The wide, clumsy punch caught her left shoulder and pushed her back on the bed. She caught his hand. She held it. She knew its weight, and the temperature of it’s skin, the dark fur on its forearm. She didn’t know whether to kiss it, or continue to hold it, or whisper to him that he only dreamed, then kiss him on the cheek and lie beside him until he slept without fear. Only?
She astonished herself by throwing his arm back against him. “Don’t you abuse me , you son of a bitch!” she shouted, and as she did she heard the echo in her words of his own dreamy voice. She punched at him clumsily, like a girl , she thought, swinging wildly until he woke, frightened, of course, and confused, saying, “What? What?” But he traveled all the way from the borders of dreaming, through her weeping, her shouts and her blows, to find her, to fight through her punches, to clutch her against him. She knew, as he seized her, that he did so in ignorance of what had happened inside him or inside her, or in the room between them. Gerry hugged her to himself and gave what dumb and uninvited comfort he could. She knew he did. And she, now, reached to comfort in return. She felt his drenched T-shirt and thick blunt ribs, and she held herself against them, thinking Caught .

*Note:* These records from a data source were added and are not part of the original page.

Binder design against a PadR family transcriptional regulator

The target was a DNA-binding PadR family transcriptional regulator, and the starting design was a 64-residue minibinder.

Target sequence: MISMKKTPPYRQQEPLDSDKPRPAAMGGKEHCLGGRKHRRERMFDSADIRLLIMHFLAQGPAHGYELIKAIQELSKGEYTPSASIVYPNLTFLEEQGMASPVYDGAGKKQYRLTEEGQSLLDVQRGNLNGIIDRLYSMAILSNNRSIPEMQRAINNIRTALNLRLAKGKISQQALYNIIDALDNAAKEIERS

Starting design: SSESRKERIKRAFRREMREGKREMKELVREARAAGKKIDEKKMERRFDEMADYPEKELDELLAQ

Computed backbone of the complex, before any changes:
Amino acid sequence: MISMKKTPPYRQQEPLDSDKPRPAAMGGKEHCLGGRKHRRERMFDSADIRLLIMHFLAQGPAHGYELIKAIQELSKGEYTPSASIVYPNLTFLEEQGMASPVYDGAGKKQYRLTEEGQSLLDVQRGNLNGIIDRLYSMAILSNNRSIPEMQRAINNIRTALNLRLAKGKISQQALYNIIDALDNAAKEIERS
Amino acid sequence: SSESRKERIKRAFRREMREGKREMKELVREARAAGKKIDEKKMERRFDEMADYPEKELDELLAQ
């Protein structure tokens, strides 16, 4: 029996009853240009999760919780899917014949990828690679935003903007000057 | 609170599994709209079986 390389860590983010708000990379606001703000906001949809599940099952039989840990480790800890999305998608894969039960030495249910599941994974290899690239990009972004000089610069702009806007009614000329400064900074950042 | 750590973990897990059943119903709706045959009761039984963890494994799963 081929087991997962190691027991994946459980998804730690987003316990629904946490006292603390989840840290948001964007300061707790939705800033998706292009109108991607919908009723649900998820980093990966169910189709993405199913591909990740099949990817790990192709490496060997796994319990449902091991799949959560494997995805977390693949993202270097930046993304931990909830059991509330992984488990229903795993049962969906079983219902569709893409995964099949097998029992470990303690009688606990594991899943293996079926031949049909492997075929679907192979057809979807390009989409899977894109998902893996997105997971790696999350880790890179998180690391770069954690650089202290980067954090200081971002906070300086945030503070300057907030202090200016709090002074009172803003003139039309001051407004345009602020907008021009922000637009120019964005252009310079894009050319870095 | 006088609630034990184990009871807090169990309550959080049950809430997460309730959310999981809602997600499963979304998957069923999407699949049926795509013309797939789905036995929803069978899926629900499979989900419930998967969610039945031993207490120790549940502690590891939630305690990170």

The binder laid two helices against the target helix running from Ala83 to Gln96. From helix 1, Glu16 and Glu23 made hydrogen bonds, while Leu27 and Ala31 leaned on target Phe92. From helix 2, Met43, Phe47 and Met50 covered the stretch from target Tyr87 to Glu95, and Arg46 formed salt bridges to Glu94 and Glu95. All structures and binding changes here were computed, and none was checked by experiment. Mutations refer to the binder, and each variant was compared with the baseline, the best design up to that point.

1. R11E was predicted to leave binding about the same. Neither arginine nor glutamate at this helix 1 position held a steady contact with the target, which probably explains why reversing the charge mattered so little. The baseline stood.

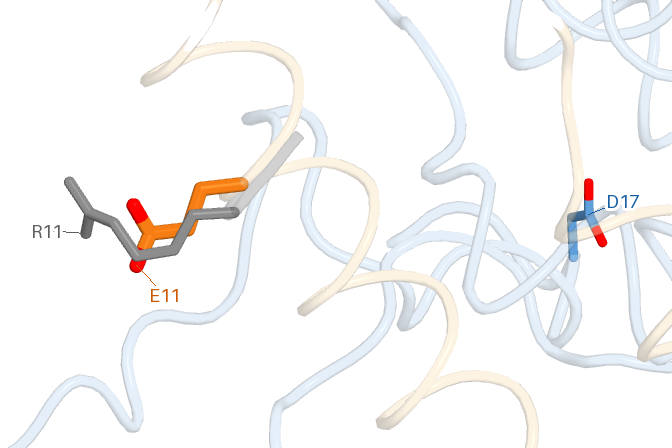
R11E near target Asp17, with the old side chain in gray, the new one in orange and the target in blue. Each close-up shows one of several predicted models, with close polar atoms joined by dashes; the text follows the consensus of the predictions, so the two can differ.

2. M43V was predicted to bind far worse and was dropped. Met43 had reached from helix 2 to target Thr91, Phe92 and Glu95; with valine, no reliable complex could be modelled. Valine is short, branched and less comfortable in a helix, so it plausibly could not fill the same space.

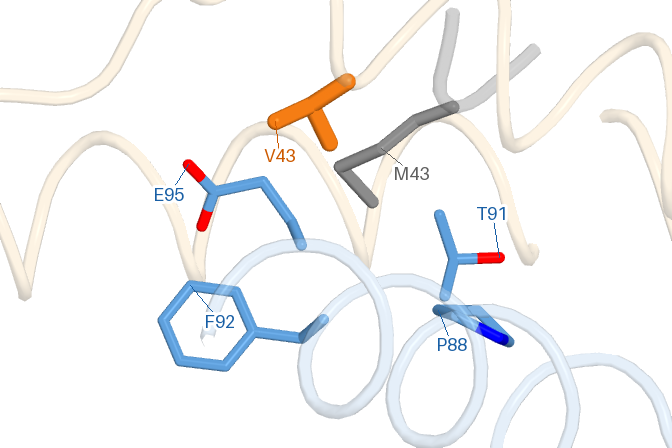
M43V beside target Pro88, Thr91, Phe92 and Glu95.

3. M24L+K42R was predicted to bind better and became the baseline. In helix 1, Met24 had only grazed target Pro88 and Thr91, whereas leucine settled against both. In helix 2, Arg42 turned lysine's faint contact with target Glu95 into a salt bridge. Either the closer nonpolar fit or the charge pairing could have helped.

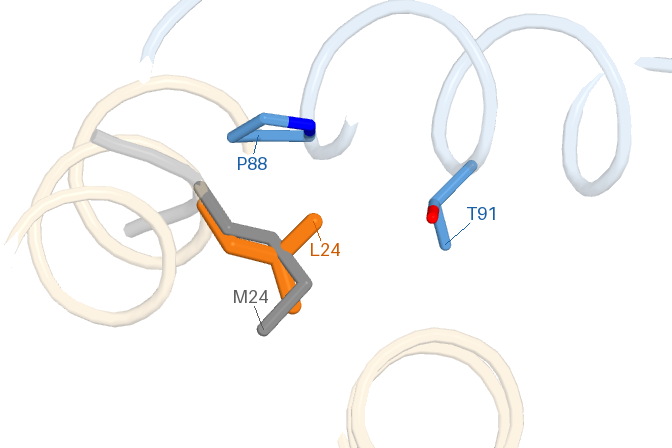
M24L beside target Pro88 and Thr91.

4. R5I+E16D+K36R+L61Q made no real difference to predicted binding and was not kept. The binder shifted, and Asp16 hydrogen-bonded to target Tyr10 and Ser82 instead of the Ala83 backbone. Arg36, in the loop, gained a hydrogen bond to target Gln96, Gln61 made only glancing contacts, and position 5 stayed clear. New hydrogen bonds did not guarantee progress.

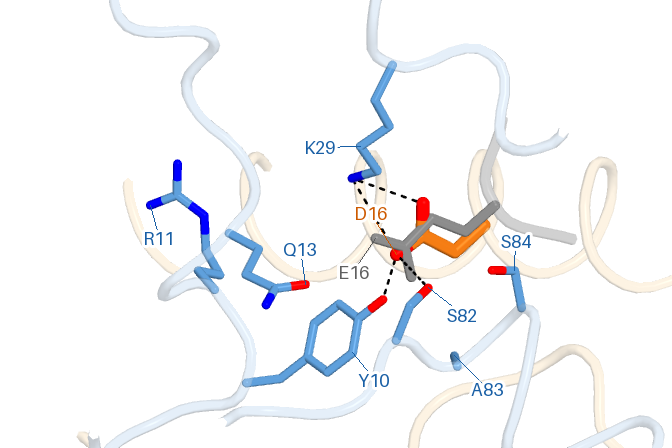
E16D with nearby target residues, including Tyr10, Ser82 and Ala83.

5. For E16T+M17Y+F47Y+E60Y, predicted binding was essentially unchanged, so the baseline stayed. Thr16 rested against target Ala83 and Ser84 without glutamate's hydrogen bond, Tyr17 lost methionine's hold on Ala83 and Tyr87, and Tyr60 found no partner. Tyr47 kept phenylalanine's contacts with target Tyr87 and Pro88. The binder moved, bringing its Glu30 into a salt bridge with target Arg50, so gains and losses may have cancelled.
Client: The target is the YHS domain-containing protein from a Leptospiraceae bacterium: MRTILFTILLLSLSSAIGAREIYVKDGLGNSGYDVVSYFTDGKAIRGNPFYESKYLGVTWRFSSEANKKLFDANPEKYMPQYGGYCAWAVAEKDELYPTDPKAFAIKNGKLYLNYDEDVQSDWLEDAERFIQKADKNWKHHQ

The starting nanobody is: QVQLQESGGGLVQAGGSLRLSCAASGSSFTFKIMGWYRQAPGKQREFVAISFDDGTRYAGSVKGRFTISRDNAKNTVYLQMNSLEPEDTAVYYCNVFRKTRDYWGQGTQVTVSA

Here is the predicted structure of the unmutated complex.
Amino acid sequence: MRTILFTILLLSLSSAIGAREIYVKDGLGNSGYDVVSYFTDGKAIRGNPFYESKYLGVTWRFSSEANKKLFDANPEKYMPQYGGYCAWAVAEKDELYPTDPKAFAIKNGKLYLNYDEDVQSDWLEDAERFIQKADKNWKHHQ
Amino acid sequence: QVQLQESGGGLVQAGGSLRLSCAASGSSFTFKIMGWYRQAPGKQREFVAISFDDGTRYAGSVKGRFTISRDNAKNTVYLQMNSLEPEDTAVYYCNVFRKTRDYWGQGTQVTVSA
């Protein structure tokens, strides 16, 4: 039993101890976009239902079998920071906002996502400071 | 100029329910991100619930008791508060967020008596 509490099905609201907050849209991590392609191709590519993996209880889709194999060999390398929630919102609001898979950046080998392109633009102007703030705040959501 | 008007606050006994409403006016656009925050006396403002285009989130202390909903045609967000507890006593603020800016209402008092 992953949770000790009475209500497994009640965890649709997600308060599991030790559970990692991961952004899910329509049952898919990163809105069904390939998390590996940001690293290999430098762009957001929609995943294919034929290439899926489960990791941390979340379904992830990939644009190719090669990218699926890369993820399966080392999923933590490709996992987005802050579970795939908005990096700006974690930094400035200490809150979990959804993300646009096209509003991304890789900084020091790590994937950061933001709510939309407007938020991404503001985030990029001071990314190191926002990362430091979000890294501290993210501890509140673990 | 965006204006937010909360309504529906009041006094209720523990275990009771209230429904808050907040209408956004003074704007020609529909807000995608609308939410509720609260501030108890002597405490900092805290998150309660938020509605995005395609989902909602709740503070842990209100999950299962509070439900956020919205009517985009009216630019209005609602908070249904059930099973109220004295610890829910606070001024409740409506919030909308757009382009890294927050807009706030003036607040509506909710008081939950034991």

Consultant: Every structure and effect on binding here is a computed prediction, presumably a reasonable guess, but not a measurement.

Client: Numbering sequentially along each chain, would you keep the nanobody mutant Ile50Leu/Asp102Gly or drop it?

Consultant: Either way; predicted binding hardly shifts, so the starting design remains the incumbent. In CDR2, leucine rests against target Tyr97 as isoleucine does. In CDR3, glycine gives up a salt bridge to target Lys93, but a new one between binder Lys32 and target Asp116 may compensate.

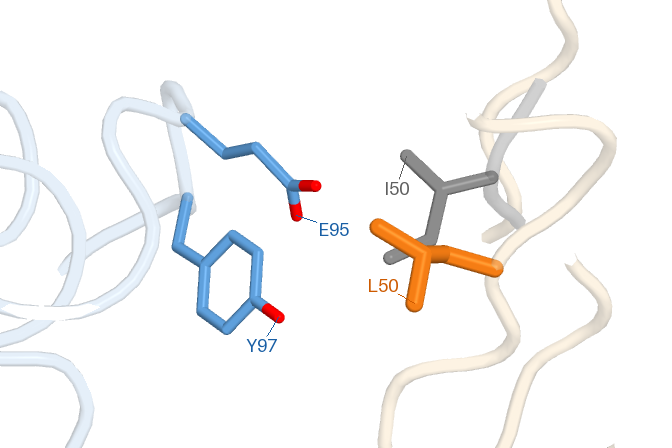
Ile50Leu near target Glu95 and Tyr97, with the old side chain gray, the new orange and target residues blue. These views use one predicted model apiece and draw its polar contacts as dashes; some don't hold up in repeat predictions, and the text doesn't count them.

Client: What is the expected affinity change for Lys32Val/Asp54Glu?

THAT NIGHT I did what I had always done. It was how I’d been managing. Every morning I did what I always did, and every afternoon and night. Pooh lurched out with me while Bear slammed him into my legs and led us off the back porch. Bear was ten months old, a Labrador retriever long of muzzle and leg with vast paws. The old one, Pooh — my wife had named him — was lamed by arthritis, half blinded by cataracts, crippled by dysplasia, and still too strong to die. I placated the secrets of his physiology with Butazolidin tablets and dog biscuits. At that time, I was especially grateful when a patient or dog did not die.
It was unusually cold for early November, and the pumpkins I’d set out, because it had been the custom of the house, were settling into themselves as successive frosts softened them. No one came up our road for Halloween, but I had placed pumpkins on the front and back porches and had even fastened onto the storm doors the bunches of maize we’d always hung there. No one came to our house at Halloween because it was so remote, and because the pickings were better in town, five miles below. I had walked about, from kitchen to pantry through kitchen back to living room, waiting to give some little kids some lollipops and candy bars, but no one had come to claim them. I had thought to console myself with Tootsie Pops, but I learned from their high, artificial sweetness that I didn’t believe in consolation.
Pooh staggered around the bushes in the side yard, and I heard Bear rustling in the tall, withered grass below us. He was in the field that went down a hundred yards or so to the old apple trees on which gnarled, sour apples would gleam in the morning through winter. Pooh came back and lay down beside me with a grunt. I didn’t hear the puppy and I whistled him back. He didn’t come. I clapped my hands and called him. I heard slow winds and the natural sway of weeds against each other, but nothing caused by the intrepid unintelligence of a young dog rushing home. I called again, and listened, and then put Pooh inside, stuck a long-handled flashlight in the pocket of my barn coat, and, leaving the porch light on, went looking.